Snooze (this week in science news): October 23

    There is hope of reviving the Great Barrier Reef

    Courtesy of Robert Lindsdell

    But I saw on Twitter that the Great Barrier Reef is dead?

    Though one of the most diverse ecosystems on Earth was pronounced dead this week, this is not necessarily true. Though coral reefs are very much in danger, scientists have done extensive research to find ways to preserve these hot spots of genetic variety and at least three methods are proven to work (imagine - zombie corals!). The first: scientists can collect coral sperm and egg, then implant seeded mesh on the ocean floor to make sure a coral colony grows. The second: we can collect micro-fragments of corals and attach them to the skeletons of dead corals. The third: scientists can inject a type of fluorescent protein into reefs to make sure they aren’t bleached as easily.

    So does this mean I don’t need to worry about coral reefs?

    No - keep worrying. Though we have methods to make sure they reproduce, coral reefs are still very much in danger. More than 80 percent of the Great Barrier Reef is bleached, affecting the 165 species that live within it (but who’s counting?). Scientists are doing their best, but even their best efforts can only currently maintain about 20 to 30 genetically different strains of corals.
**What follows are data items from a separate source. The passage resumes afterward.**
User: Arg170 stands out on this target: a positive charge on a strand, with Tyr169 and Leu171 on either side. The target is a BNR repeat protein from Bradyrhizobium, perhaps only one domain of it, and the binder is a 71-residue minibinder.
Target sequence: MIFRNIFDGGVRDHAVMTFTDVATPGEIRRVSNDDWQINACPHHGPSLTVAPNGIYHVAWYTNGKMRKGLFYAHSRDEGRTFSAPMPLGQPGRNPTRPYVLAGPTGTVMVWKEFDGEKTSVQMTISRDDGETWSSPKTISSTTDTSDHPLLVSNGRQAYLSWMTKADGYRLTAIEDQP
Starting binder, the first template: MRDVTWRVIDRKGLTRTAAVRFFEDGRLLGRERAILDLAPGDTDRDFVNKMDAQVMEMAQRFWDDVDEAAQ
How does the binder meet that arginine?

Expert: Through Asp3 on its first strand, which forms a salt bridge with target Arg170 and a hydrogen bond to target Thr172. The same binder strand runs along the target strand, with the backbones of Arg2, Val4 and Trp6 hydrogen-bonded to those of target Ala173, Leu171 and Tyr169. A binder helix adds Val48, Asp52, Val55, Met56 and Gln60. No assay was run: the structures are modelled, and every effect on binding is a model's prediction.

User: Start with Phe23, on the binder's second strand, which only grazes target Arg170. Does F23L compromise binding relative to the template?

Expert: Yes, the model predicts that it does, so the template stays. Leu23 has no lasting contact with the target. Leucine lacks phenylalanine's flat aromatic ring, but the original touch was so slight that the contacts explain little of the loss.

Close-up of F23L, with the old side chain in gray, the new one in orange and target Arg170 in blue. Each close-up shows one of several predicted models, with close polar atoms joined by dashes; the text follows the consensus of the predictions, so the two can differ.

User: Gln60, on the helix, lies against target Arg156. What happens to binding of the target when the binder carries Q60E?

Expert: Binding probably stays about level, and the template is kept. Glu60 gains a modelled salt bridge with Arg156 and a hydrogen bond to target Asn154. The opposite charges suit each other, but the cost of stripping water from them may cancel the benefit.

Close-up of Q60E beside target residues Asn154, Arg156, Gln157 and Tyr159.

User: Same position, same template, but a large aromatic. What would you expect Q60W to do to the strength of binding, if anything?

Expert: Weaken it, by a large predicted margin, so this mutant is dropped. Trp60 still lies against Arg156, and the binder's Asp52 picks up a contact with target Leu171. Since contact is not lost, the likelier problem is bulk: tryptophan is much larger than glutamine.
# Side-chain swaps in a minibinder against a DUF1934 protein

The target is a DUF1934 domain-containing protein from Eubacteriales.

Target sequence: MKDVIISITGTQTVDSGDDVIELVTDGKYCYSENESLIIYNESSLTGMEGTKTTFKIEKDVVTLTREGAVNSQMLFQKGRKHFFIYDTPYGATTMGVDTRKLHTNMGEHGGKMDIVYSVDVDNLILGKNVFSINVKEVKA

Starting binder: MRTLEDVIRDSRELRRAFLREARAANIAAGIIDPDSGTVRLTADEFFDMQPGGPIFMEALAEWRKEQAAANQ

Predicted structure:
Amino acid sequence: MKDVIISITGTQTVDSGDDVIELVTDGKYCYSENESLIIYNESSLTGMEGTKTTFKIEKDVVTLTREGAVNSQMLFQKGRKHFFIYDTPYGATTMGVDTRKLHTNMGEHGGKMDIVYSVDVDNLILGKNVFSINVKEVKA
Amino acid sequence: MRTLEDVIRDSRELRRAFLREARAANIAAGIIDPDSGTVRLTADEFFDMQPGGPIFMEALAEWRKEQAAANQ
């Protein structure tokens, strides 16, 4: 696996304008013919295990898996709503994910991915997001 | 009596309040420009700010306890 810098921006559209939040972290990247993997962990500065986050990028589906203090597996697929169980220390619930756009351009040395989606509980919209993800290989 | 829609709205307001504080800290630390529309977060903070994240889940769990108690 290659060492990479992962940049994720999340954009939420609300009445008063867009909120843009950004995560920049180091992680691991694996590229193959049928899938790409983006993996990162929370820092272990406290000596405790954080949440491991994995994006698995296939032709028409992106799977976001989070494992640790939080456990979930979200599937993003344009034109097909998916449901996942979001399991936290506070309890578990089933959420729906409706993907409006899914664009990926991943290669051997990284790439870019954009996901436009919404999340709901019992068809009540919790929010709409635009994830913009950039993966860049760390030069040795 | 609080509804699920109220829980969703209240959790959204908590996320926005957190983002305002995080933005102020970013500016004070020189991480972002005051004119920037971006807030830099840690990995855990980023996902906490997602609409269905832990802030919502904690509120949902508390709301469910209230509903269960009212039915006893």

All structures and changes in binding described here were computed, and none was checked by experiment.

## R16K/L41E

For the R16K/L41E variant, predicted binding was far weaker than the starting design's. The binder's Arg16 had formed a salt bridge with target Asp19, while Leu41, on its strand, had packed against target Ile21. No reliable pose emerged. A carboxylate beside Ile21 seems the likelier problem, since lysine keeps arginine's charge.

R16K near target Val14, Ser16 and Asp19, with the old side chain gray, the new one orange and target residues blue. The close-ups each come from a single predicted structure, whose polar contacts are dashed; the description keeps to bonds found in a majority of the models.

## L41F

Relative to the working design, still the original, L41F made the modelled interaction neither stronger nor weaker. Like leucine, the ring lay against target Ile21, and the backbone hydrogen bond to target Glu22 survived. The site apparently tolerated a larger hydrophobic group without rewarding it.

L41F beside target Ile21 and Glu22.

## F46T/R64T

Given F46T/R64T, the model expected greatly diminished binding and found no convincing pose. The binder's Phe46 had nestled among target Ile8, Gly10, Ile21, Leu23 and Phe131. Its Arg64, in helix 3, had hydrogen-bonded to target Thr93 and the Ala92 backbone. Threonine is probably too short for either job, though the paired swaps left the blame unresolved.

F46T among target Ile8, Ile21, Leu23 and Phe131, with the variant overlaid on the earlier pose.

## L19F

So keep hope alive - don’t start #RIPthereef yet.

    Microsoft creates a next-level speech recognition system

    So is this just a new Siri?

    Essentially, but better. Imagine Siri just went through four years of transcribing (#LifeatMedill, am I right?). Microsoft’s new speech recognition system, Cortana, which will be used as both the Microsoft and Xbox One voice assistant, is said to have “human” levels of understanding, being able to transcribe conversational speech with only a 5.9 percent word error rate - the same, if not better, than a human.

    Wait - I saw how Ex-Machina ended…

    Never fear - this system is nowhere close to perfect, and still has much more technology to be developed. Microsoft is currently working on tuning the system to read a wider range of conversations, to work in more challenging, “real-life” settings. It is also trying to update the system to include a broader range of voices. The trouble with technology: though Cortana can recognize words, it cannot understand them. Microsoft hopes, in the end, to teach the AI system to be able to react to conversations and situations. Let’s hope this (never) works out.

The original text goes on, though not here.